Mais comment savoir sur quoi se concentrer ?

Vous pouvez par exemple vous demander ce qui compte vraiment pour l’usager final et céder sur les détails qui ne changent (quasiment) rien pour lui.

Des résultats trop précis, millimétrés, se font au détriment de résultats plus productifs.

 

Une fois que vous aurez fait cela, il vous sera plus facile de déléguer et d’obtenir 80% de résultats, en faisant 20% d’efforts, vous permettant de gagner en productivité et de libérer du temps pour vous concentrer sur votre cœur de métier.

Seulement, déléguer, ça ne s’improvise pas : ça s’apprend.

 

 

Comment déléguer ?

 

 

De manière générale, un bon manager a pour mission de guider ses subordonnés vers l’autonomie pour qu’ils ne soient pas perdus en son absence.

Pour y parvenir, vous devez leur expliquer clairement vos attentes.

Et si nécessaire, préciser la marche à suivre pour y parvenir (si cela a une réelle importance).
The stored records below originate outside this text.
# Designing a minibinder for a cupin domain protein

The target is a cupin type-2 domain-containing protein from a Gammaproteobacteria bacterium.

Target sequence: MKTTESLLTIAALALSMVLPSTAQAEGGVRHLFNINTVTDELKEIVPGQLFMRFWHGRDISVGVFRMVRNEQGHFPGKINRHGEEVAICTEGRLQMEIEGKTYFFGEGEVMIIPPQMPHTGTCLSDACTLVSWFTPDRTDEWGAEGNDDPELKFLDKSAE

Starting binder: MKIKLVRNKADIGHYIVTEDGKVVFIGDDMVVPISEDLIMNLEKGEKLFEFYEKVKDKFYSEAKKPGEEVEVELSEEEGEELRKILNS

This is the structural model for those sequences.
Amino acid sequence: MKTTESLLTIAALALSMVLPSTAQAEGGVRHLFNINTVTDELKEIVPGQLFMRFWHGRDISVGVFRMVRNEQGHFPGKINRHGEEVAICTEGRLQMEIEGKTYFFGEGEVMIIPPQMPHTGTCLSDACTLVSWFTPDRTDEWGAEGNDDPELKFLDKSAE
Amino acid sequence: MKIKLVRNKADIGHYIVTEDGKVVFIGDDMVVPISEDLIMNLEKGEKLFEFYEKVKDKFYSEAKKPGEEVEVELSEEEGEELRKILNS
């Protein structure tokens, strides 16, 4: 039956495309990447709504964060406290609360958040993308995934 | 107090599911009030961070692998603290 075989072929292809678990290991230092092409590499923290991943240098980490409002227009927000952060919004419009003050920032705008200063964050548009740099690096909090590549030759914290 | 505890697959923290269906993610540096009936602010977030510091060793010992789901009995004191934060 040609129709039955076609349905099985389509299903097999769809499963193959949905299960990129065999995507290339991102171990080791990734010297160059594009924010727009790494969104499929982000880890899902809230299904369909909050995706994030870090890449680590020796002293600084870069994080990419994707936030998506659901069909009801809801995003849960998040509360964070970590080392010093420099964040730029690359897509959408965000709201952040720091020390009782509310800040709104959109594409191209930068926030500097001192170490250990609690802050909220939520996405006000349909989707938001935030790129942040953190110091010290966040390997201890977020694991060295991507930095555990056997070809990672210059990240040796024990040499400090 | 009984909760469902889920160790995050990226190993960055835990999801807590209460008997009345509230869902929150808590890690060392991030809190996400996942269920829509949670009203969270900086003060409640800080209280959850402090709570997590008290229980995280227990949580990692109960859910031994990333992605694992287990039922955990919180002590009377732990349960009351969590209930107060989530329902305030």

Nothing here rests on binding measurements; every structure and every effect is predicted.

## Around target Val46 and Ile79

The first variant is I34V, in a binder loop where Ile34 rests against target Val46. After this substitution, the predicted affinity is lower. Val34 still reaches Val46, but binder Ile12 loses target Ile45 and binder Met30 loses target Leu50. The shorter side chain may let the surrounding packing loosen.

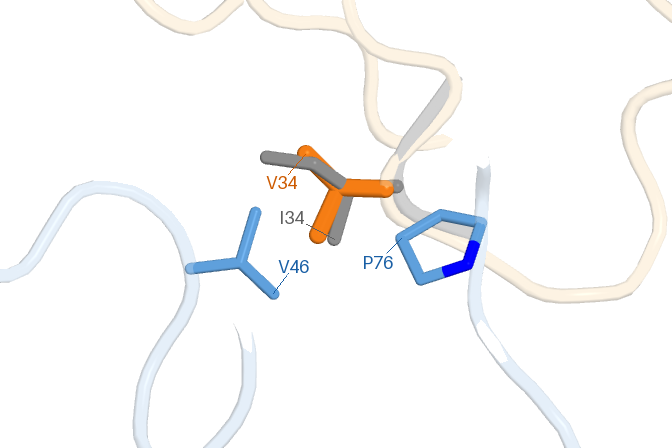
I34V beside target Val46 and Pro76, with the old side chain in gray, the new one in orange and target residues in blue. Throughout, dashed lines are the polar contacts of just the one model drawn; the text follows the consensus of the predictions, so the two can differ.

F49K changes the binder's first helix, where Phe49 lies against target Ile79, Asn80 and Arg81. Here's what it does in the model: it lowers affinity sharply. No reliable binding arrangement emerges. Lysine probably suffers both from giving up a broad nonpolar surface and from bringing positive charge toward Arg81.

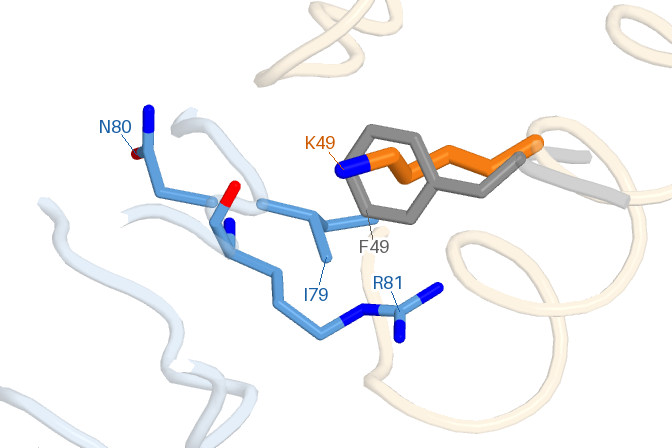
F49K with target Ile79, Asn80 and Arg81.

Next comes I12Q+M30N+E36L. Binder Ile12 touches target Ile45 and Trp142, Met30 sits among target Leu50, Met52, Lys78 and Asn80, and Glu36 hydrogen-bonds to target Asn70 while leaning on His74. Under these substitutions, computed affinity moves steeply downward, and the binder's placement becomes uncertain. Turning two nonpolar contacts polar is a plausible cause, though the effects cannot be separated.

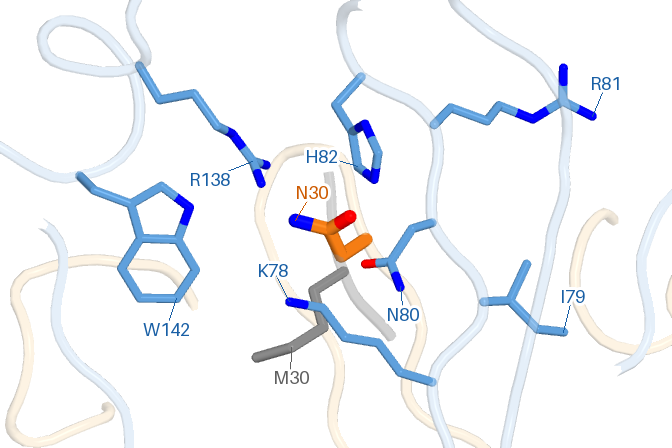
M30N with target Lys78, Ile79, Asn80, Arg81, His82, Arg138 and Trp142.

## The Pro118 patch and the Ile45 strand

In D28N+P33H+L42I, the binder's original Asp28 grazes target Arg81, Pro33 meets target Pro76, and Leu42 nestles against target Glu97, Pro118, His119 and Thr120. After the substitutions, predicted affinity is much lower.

Veillez à ne pas standardiser inutilement une procédure si c’est le résultat qui compte vraiment, vous ne feriez que perdre en productivité (le temps de l’apprendre, d’en contrôler les étapes etc.).

 

 

Le partage d’informations

 

 

Prenez donc le temps, au début, de fournir des explications et rendre ces informations accessibles. Gardez bien à l’esprit qu’il vaut mieux se concentrer sur les 20% d’efforts pour 80% de résultats. Ne vous perdez pas dans les 80% d’efforts « inutiles » en rentrant trop dans les détails. Trop d’informations tuent l’Information.
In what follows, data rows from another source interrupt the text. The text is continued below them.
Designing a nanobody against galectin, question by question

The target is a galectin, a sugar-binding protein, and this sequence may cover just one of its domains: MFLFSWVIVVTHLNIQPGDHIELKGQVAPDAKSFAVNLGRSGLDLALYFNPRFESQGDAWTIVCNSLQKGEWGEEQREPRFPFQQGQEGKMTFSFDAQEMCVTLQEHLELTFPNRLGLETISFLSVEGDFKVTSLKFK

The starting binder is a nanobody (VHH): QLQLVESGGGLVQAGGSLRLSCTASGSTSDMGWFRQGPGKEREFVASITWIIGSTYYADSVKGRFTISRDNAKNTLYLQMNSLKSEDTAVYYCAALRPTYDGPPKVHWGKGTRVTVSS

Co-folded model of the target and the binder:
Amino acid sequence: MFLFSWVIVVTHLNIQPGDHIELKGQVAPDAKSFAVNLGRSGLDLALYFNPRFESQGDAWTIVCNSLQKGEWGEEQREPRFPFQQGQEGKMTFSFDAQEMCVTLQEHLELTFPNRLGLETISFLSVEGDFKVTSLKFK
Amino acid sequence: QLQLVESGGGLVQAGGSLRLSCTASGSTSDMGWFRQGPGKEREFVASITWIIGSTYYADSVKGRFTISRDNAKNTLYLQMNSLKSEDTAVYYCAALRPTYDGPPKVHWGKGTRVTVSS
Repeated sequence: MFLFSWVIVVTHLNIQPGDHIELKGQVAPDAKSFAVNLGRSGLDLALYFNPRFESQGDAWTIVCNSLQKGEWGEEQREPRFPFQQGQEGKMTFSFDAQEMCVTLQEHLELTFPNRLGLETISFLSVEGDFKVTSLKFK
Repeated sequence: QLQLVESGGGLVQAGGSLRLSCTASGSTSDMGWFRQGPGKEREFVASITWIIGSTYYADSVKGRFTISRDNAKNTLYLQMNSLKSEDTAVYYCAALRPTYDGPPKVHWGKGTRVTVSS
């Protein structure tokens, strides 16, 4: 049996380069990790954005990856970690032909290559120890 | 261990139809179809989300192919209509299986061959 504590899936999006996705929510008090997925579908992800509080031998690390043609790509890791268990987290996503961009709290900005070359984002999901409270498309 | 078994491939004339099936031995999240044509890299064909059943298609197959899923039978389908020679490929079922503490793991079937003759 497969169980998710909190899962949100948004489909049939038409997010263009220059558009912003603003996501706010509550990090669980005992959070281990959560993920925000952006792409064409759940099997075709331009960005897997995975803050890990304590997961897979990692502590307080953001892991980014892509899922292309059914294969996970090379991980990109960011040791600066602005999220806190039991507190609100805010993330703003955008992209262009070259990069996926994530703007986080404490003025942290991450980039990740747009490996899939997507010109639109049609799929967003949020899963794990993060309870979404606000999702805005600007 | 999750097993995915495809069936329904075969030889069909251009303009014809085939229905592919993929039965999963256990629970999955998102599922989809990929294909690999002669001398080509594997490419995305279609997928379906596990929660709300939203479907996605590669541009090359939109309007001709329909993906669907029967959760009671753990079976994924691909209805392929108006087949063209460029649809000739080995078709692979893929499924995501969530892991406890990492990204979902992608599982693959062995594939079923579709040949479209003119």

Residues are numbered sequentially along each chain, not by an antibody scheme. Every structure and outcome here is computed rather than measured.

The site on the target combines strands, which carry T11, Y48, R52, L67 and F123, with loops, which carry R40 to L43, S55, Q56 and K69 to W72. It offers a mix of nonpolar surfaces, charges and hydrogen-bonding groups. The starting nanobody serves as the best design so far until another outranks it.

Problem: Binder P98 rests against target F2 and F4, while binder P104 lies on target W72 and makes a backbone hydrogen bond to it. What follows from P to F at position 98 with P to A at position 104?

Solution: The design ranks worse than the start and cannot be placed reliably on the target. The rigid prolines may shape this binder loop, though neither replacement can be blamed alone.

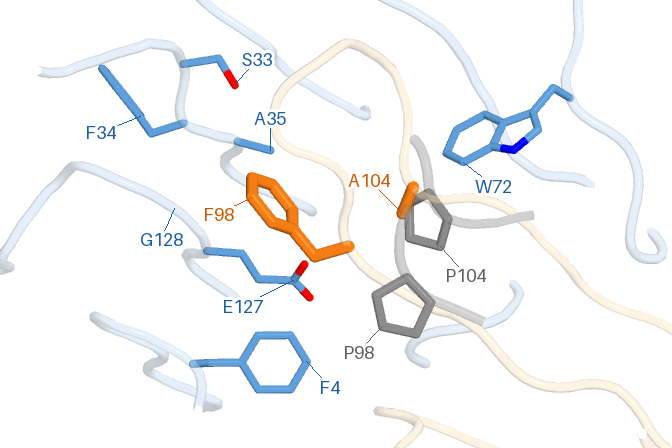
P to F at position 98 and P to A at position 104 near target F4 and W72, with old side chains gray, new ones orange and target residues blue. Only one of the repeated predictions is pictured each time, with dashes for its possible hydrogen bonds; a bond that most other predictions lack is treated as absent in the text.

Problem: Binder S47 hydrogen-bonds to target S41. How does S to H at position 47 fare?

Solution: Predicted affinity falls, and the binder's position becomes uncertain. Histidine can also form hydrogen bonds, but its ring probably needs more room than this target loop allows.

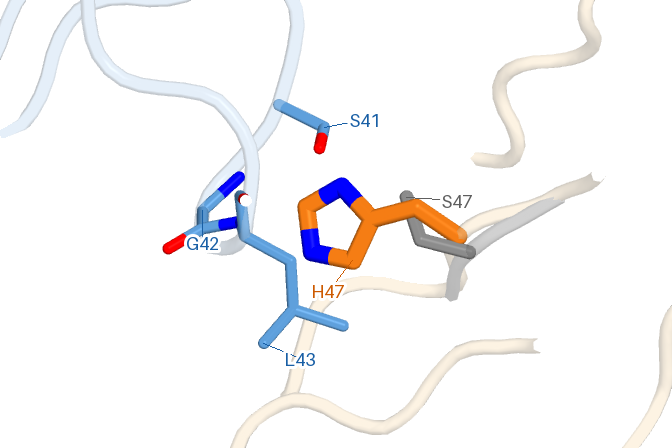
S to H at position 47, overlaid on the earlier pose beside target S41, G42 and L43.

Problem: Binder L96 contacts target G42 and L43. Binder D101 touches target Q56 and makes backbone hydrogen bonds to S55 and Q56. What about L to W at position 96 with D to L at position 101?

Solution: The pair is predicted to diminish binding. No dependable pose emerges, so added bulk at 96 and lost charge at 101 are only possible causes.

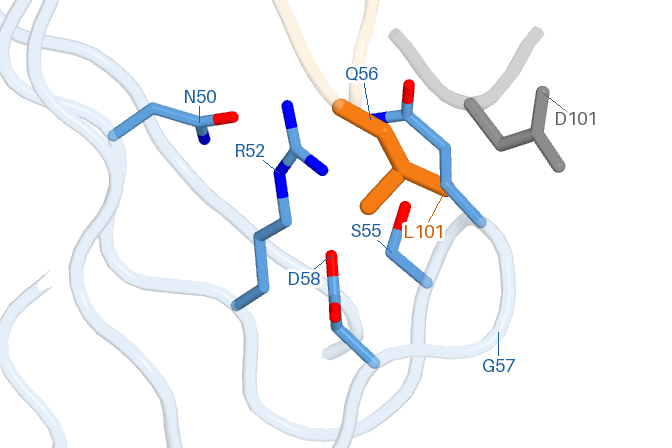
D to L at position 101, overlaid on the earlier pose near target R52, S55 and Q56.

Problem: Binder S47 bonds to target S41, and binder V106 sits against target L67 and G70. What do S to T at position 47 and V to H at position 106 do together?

Vous pouvez ainsi laisser une marge de manœuvre suffisante permettant à vos collaborateurs de répondre à vos attentes et obtenir  des résultats satisfaisants. Ils pourront faire les choses aussi bien que vous l’aurez fait vous-même en adoptant cette même démarche (visant à respecter la Loi de Pareto).

 

Des outils de gestion de projet, comme Trello, vous permettent de partager et centraliser ces informations. Vous êtes ainsi à même de suivre l’avancée d’un projet et savoir qui est responsable de chaque tâche.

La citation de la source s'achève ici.